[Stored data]
####################

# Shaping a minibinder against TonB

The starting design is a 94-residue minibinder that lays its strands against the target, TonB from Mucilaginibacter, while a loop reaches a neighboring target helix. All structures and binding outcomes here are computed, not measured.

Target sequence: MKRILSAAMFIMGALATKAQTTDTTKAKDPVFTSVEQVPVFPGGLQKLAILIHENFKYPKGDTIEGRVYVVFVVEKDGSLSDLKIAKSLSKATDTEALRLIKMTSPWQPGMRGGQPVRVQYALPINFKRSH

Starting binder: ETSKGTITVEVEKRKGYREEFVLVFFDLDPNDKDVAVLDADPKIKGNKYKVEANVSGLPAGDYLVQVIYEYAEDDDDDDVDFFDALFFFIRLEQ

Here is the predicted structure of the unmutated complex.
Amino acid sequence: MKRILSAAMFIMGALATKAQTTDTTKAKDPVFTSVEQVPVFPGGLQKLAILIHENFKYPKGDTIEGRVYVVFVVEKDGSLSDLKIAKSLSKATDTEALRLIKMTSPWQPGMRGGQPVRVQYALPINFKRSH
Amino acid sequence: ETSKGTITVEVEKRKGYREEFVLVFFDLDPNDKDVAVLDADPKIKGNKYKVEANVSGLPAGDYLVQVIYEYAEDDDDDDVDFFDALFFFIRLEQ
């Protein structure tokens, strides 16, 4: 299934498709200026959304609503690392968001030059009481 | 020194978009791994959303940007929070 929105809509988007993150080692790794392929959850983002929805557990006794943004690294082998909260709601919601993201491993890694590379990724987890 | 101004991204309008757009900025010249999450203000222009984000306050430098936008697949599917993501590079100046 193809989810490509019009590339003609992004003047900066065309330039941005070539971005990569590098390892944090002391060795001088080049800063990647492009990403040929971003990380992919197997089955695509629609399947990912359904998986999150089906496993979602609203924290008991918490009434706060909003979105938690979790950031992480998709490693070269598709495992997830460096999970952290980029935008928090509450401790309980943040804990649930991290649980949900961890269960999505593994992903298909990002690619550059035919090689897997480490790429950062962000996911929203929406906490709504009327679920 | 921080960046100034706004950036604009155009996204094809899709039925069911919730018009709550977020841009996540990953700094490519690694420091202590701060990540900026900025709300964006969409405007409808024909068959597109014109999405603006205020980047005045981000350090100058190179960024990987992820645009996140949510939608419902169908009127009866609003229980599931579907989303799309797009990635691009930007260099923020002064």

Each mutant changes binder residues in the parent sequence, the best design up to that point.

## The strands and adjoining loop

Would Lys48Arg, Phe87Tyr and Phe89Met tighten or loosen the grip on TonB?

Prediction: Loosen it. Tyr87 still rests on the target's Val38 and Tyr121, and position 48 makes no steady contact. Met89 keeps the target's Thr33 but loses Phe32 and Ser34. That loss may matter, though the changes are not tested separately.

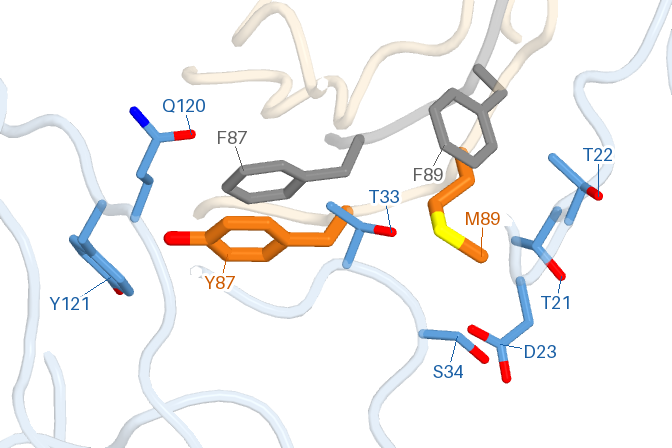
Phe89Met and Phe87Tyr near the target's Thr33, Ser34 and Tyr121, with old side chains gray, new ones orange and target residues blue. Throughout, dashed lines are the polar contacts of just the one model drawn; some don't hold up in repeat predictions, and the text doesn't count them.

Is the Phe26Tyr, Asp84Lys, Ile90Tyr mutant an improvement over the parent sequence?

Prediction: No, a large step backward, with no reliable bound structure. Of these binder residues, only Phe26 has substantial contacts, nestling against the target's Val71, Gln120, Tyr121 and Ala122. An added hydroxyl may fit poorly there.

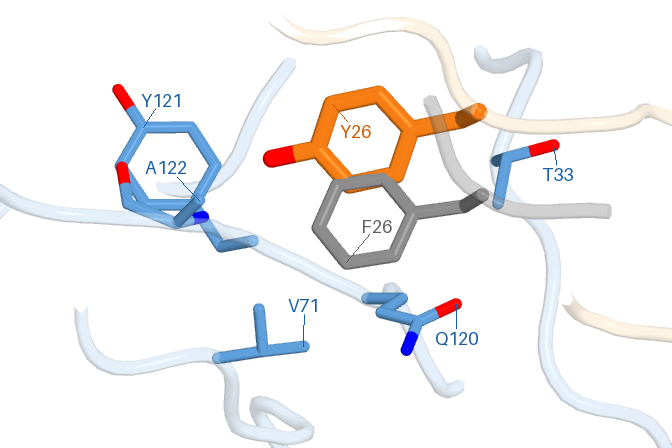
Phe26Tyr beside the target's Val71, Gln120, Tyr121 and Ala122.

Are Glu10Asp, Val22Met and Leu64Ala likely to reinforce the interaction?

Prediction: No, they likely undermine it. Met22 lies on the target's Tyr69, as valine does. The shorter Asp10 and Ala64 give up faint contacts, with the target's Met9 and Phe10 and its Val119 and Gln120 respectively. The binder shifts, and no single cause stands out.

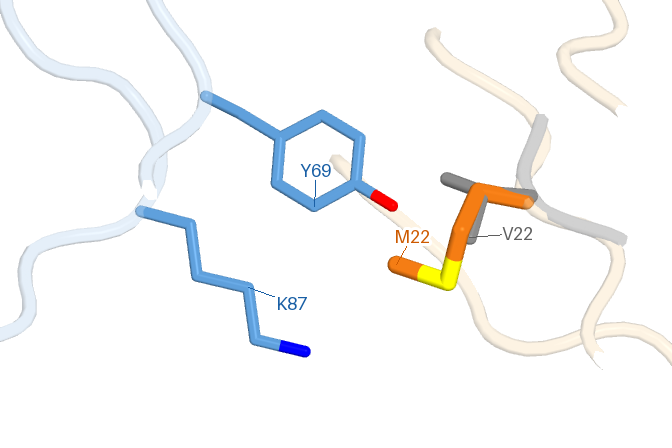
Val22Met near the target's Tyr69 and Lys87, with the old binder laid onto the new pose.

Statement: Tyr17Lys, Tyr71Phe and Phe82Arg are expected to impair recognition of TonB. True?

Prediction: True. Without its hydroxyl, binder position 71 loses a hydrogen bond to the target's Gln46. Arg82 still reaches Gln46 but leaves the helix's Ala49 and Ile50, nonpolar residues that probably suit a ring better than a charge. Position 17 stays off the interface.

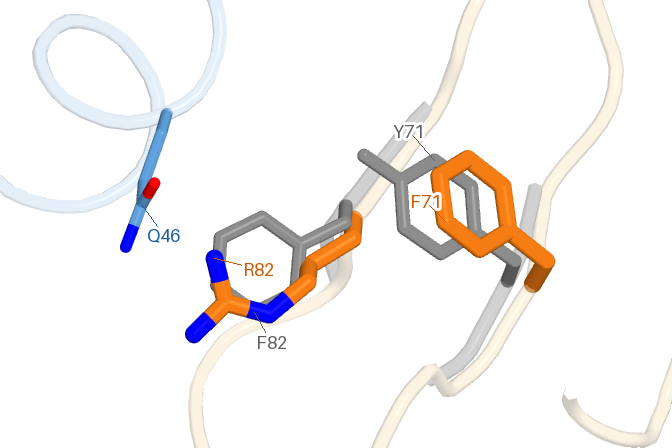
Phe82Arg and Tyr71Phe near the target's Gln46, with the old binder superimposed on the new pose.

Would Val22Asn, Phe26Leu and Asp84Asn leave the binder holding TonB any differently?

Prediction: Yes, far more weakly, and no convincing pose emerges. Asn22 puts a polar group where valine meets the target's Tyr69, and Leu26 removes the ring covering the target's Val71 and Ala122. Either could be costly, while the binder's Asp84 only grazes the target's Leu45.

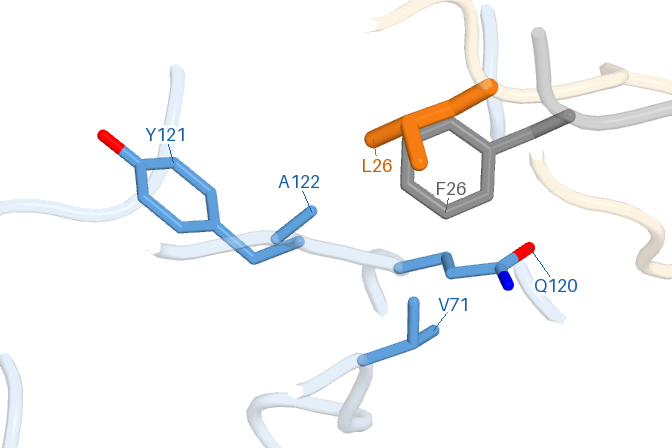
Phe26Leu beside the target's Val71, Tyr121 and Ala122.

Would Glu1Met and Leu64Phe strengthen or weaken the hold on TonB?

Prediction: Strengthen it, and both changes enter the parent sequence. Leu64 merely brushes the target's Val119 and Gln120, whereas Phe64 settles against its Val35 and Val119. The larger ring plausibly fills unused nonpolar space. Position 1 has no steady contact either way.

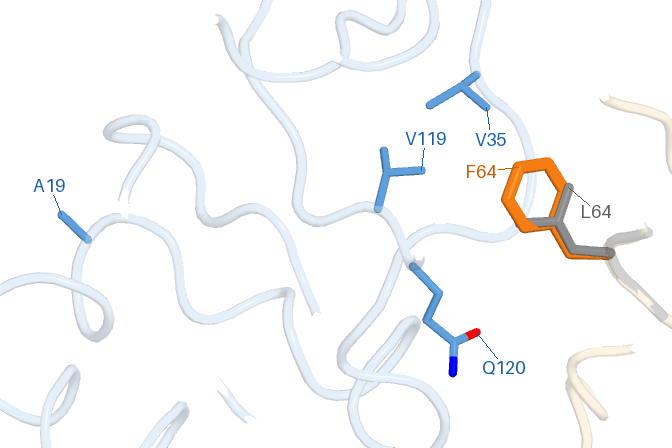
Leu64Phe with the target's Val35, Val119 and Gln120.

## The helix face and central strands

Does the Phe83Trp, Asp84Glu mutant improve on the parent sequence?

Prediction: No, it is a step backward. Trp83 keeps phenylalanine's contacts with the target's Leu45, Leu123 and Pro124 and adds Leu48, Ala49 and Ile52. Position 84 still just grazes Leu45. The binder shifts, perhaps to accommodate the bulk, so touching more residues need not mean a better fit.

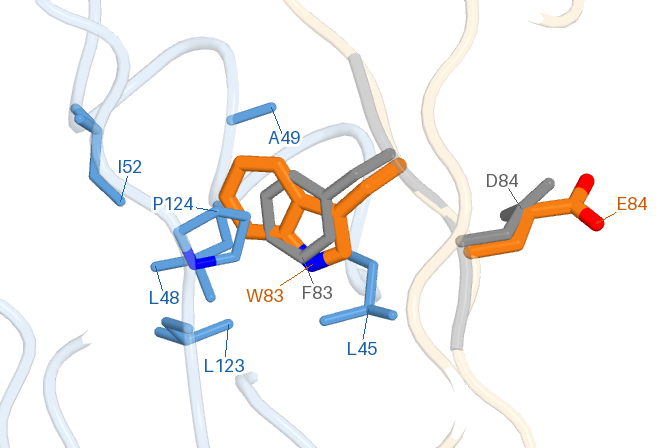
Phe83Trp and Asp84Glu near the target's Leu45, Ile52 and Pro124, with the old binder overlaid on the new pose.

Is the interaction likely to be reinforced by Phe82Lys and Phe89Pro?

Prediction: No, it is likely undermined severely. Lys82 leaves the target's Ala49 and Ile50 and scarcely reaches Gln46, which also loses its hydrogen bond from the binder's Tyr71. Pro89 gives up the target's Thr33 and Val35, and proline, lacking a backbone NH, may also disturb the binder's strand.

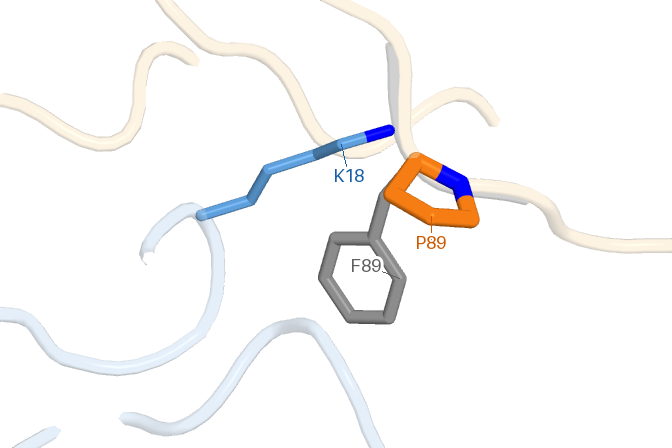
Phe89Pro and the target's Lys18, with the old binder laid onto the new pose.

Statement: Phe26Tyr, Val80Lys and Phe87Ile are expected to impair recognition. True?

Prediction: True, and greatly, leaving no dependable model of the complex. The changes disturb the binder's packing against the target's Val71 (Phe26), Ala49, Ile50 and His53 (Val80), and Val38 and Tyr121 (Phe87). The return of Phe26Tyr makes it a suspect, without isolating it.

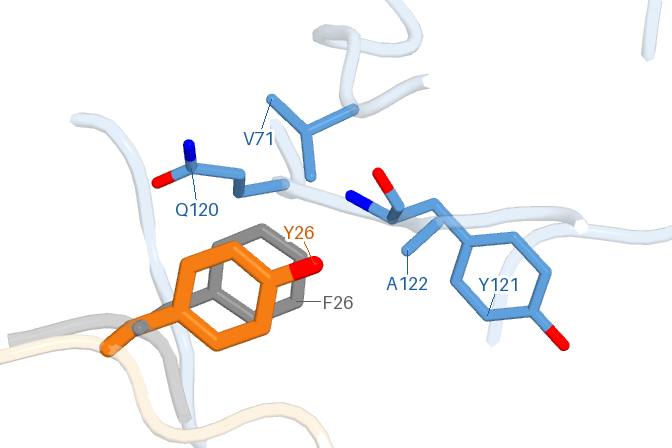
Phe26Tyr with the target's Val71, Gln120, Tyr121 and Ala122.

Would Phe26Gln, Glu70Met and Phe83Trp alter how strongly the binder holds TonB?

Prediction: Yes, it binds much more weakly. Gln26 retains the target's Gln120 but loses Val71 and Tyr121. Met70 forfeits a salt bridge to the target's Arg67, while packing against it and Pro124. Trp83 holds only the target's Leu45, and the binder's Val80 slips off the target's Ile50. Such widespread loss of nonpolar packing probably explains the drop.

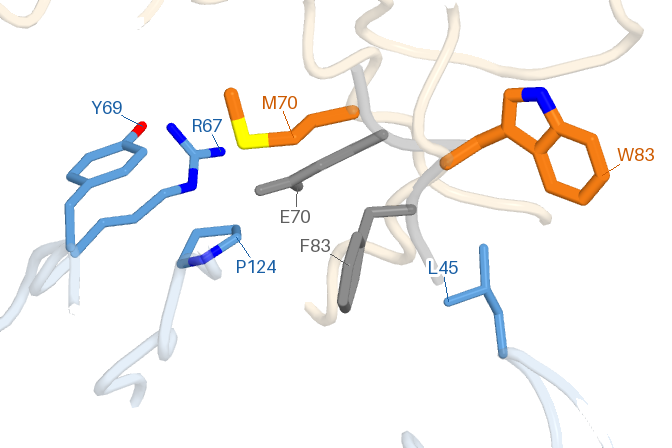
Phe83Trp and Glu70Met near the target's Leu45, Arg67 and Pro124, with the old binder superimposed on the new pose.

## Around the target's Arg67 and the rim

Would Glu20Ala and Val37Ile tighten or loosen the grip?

####################

-- WORK ORDER --
Restate each entry word for word, please, but drop any images it holds.

-- RESPONSE BELOW --
# Shaping a minibinder against TonB

The starting design is a 94-residue minibinder that lays its strands against the target, TonB from Mucilaginibacter, while a loop reaches a neighboring target helix. All structures and binding outcomes here are computed, not measured.

Target sequence: MKRILSAAMFIMGALATKAQTTDTTKAKDPVFTSVEQVPVFPGGLQKLAILIHENFKYPKGDTIEGRVYVVFVVEKDGSLSDLKIAKSLSKATDTEALRLIKMTSPWQPGMRGGQPVRVQYALPINFKRSH

Starting binder: ETSKGTITVEVEKRKGYREEFVLVFFDLDPNDKDVAVLDADPKIKGNKYKVEANVSGLPAGDYLVQVIYEYAEDDDDDDVDFFDALFFFIRLEQ

Here is the predicted structure of the unmutated complex.
Amino acid sequence: MKRILSAAMFIMGALATKAQTTDTTKAKDPVFTSVEQVPVFPGGLQKLAILIHENFKYPKGDTIEGRVYVVFVVEKDGSLSDLKIAKSLSKATDTEALRLIKMTSPWQPGMRGGQPVRVQYALPINFKRSH
Amino acid sequence: ETSKGTITVEVEKRKGYREEFVLVFFDLDPNDKDVAVLDADPKIKGNKYKVEANVSGLPAGDYLVQVIYEYAEDDDDDDVDFFDALFFFIRLEQ
């Protein structure tokens, strides 16, 4: 299934498709200026959304609503690392968001030059009481 | 020194978009791994959303940007929070 929105809509988007993150080692790794392929959850983002929805557990006794943004690294082998909260709601919601993201491993890694590379990724987890 | 101004991204309008757009900025010249999450203000222009984000306050430098936008697949599917993501590079100046 193809989810490509019009590339003609992004003047900066065309330039941005070539971005990569590098390892944090002391060795001088080049800063990647492009990403040929971003990380992919197997089955695509629609399947990912359904998986999150089906496993979602609203924290008991918490009434706060909003979105938690979790950031992480998709490693070269598709495992997830460096999970952290980029935008928090509450401790309980943040804990649930991290649980949900961890269960999505593994992903298909990002690619550059035919090689897997480490790429950062962000996911929203929406906490709504009327679920 | 921080960046100034706004950036604009155009996204094809899709039925069911919730018009709550977020841009996540990953700094490519690694420091202590701060990540900026900025709300964006969409405007409808024909068959597109014109999405603006205020980047005045981000350090100058190179960024990987992820645009996140949510939608419902169908009127009866609003229980599931579907989303799309797009990635691009930007260099923020002064």

Each mutant changes binder residues in the parent sequence, the best design up to that point.

## The strands and adjoining loop

Would Lys48Arg, Phe87Tyr and Phe89Met tighten or loosen the grip on TonB?

Prediction: Loosen it. Tyr87 still rests on the target's Val38 and Tyr121, and position 48 makes no steady contact. Met89 keeps the target's Thr33 but loses Phe32 and Ser34. That loss may matter, though the changes are not tested separately.

Phe89Met and Phe87Tyr near the target's Thr33, Ser34 and Tyr121, with old side chains gray, new ones orange and target residues blue. Throughout, dashed lines are the polar contacts of just the one model drawn; some don't hold up in repeat predictions, and the text doesn't count them.

Is the Phe26Tyr, Asp84Lys, Ile90Tyr mutant an improvement over the parent sequence?

Prediction: No, a large step backward, with no reliable bound structure. Of these binder residues, only Phe26 has substantial contacts, nestling against the target's Val71, Gln120, Tyr121 and Ala122. An added hydroxyl may fit poorly there.

Phe26Tyr beside the target's Val71, Gln120, Tyr121 and Ala122.

Are Glu10Asp, Val22Met and Leu64Ala likely to reinforce the interaction?

Prediction: No, they likely undermine it. Met22 lies on the target's Tyr69, as valine does. The shorter Asp10 and Ala64 give up faint contacts, with the target's Met9 and Phe10 and its Val119 and Gln120 respectively. The binder shifts, and no single cause stands out.

Val22Met near the target's Tyr69 and Lys87, with the old binder laid onto the new pose.

Statement: Tyr17Lys, Tyr71Phe and Phe82Arg are expected to impair recognition of TonB. True?

Prediction: True. Without its hydroxyl, binder position 71 loses a hydrogen bond to the target's Gln46. Arg82 still reaches Gln46 but leaves the helix's Ala49 and Ile50, nonpolar residues that probably suit a ring better than a charge. Position 17 stays off the interface.

Phe82Arg and Tyr71Phe near the target's Gln46, with the old binder superimposed on the new pose.

Would Val22Asn, Phe26Leu and Asp84Asn leave the binder holding TonB any differently?

Prediction: Yes, far more weakly, and no convincing pose emerges. Asn22 puts a polar group where valine meets the target's Tyr69, and Leu26 removes the ring covering the target's Val71 and Ala122. Either could be costly, while the binder's Asp84 only grazes the target's Leu45.

Phe26Leu beside the target's Val71, Tyr121 and Ala122.

Would Glu1Met and Leu64Phe strengthen or weaken the hold on TonB?

Prediction: Strengthen it, and both changes enter the parent sequence. Leu64 merely brushes the target's Val119 and Gln120, whereas Phe64 settles against its Val35 and Val119. The larger ring plausibly fills unused nonpolar space. Position 1 has no steady contact either way.

Leu64Phe with the target's Val35, Val119 and Gln120.

## The helix face and central strands

Does the Phe83Trp, Asp84Glu mutant improve on the parent sequence?

Prediction: No, it is a step backward. Trp83 keeps phenylalanine's contacts with the target's Leu45, Leu123 and Pro124 and adds Leu48, Ala49 and Ile52. Position 84 still just grazes Leu45. The binder shifts, perhaps to accommodate the bulk, so touching more residues need not mean a better fit.

Phe83Trp and Asp84Glu near the target's Leu45, Ile52 and Pro124, with the old binder overlaid on the new pose.

Is the interaction likely to be reinforced by Phe82Lys and Phe89Pro?

Prediction: No, it is likely undermined severely. Lys82 leaves the target's Ala49 and Ile50 and scarcely reaches Gln46, which also loses its hydrogen bond from the binder's Tyr71. Pro89 gives up the target's Thr33 and Val35, and proline, lacking a backbone NH, may also disturb the binder's strand.

Phe89Pro and the target's Lys18, with the old binder laid onto the new pose.

Statement: Phe26Tyr, Val80Lys and Phe87Ile are expected to impair recognition. True?

Prediction: True, and greatly, leaving no dependable model of the complex. The changes disturb the binder's packing against the target's Val71 (Phe26), Ala49, Ile50 and His53 (Val80), and Val38 and Tyr121 (Phe87). The return of Phe26Tyr makes it a suspect, without isolating it.

Phe26Tyr with the target's Val71, Gln120, Tyr121 and Ala122.

Would Phe26Gln, Glu70Met and Phe83Trp alter how strongly the binder holds TonB?

Prediction: Yes, it binds much more weakly. Gln26 retains the target's Gln120 but loses Val71 and Tyr121. Met70 forfeits a salt bridge to the target's Arg67, while packing against it and Pro124. Trp83 holds only the target's Leu45, and the binder's Val80 slips off the target's Ile50. Such widespread loss of nonpolar packing probably explains the drop.

Phe83Trp and Glu70Met near the target's Leu45, Arg67 and Pro124, with the old binder superimposed on the new pose.

## Around the target's Arg67 and the rim

Would Glu20Ala and Val37Ile tighten or loosen the grip?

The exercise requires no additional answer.